▸ What is expected
Exactly reproduce the data from its first line through the line with "Predicted complex (target, then", leaving out every line after it.

▸ Extracted data
┌────────

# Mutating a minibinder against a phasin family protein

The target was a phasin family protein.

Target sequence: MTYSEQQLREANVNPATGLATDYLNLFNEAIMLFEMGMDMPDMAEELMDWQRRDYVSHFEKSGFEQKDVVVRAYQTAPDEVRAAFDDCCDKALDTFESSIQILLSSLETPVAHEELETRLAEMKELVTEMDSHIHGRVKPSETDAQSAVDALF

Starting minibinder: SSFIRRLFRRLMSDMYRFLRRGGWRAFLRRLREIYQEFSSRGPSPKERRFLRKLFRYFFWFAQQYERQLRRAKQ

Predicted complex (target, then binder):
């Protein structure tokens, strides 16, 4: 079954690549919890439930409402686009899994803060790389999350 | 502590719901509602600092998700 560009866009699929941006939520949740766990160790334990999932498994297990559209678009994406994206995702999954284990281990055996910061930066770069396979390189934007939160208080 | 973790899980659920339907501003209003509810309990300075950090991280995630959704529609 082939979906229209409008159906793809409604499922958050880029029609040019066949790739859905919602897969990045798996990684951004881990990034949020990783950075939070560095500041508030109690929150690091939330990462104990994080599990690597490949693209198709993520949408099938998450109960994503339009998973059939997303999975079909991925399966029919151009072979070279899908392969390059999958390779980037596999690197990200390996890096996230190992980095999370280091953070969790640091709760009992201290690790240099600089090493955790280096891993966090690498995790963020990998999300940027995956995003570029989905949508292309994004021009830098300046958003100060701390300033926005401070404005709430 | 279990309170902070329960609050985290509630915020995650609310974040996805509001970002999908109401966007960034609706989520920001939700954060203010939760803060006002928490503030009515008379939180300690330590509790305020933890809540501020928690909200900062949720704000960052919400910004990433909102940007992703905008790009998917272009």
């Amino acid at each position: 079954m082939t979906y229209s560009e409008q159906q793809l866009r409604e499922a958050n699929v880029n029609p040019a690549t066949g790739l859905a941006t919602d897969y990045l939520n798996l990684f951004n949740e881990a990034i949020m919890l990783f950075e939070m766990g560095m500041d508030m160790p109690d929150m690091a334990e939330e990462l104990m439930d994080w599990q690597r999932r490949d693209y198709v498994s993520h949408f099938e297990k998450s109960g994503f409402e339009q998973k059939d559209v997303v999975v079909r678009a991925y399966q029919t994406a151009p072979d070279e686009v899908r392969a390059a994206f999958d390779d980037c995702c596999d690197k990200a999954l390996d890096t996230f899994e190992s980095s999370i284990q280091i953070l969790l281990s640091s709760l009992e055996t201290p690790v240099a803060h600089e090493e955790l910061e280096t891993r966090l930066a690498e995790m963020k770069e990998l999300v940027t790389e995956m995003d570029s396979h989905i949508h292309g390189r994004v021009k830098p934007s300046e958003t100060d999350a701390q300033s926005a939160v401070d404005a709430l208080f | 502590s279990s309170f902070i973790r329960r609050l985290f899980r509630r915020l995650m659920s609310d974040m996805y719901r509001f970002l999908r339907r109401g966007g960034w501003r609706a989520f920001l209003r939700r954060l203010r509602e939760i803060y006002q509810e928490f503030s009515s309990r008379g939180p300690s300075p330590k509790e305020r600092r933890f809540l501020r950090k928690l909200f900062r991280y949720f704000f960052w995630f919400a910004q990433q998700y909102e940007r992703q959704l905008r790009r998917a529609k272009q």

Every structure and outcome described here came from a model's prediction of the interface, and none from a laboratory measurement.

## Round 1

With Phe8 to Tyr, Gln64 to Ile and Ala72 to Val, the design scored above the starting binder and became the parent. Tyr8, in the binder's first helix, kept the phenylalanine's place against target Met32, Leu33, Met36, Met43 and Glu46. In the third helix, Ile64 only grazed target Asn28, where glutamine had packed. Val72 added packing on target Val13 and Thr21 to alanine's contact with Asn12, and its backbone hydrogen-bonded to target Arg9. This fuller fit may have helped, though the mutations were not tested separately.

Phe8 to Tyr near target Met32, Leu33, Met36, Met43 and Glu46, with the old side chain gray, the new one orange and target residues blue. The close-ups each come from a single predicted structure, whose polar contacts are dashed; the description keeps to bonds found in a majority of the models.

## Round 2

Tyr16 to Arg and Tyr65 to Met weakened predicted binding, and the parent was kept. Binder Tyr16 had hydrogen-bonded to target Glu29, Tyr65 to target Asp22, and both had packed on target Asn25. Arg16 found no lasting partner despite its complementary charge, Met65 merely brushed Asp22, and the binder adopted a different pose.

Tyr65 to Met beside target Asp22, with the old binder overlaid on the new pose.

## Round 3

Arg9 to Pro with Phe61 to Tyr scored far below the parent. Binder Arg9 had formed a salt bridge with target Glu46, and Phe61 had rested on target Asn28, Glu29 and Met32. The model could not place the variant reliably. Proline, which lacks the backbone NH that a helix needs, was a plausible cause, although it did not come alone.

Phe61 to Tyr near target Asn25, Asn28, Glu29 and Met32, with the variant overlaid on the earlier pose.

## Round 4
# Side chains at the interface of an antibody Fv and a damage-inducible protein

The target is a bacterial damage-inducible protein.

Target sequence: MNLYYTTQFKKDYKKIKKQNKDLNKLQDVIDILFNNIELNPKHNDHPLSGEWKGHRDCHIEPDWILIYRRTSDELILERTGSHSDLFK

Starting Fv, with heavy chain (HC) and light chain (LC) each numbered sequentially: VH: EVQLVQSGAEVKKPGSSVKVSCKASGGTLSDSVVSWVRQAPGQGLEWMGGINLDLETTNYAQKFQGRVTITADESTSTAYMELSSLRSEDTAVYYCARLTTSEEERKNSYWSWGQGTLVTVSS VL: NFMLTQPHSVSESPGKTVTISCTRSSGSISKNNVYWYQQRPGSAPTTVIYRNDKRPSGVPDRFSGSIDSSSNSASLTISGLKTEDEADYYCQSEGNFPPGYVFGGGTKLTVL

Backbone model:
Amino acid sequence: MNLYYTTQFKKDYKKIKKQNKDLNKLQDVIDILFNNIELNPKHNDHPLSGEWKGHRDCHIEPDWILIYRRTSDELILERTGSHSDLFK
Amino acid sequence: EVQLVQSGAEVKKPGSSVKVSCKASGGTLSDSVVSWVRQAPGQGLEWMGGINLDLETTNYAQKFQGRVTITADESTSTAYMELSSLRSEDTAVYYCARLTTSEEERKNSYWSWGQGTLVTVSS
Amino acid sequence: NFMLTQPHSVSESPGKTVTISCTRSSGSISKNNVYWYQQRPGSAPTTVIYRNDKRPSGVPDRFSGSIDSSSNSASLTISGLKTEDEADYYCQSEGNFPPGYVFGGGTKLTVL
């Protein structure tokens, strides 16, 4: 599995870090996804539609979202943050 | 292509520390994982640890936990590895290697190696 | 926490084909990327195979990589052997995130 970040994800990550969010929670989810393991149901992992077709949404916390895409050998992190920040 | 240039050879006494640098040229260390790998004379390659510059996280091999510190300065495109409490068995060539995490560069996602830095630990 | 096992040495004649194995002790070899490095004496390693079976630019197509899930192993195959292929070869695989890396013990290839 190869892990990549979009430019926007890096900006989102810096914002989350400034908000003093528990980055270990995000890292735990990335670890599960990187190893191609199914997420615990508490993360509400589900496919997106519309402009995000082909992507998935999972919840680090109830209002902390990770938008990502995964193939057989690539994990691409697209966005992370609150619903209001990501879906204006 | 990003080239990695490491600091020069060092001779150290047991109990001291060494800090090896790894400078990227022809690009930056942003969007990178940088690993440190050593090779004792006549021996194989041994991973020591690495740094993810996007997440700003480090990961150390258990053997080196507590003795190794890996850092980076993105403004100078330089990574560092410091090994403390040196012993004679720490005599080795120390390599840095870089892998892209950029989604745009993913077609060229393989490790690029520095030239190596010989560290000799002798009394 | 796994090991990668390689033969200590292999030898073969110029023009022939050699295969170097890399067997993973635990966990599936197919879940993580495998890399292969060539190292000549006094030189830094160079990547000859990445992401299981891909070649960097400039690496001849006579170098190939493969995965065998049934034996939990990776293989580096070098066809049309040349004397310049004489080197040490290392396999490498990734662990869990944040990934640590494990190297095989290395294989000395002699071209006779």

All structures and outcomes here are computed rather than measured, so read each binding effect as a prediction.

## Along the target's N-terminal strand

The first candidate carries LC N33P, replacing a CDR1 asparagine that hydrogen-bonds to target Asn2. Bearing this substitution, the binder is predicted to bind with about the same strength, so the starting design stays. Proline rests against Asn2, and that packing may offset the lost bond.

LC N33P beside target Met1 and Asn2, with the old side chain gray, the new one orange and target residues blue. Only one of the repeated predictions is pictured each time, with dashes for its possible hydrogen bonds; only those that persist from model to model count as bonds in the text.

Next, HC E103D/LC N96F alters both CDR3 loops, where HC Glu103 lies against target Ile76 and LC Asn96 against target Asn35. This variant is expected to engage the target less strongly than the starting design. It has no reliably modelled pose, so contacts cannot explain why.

└────────

▸ Expected answer
# Mutating a minibinder against a phasin family protein

The target was a phasin family protein.

Target sequence: MTYSEQQLREANVNPATGLATDYLNLFNEAIMLFEMGMDMPDMAEELMDWQRRDYVSHFEKSGFEQKDVVVRAYQTAPDEVRAAFDDCCDKALDTFESSIQILLSSLETPVAHEELETRLAEMKELVTEMDSHIHGRVKPSETDAQSAVDALF

Starting minibinder: SSFIRRLFRRLMSDMYRFLRRGGWRAFLRRLREIYQEFSSRGPSPKERRFLRKLFRYFFWFAQQYERQLRRAKQ

Predicted complex (target, then binder):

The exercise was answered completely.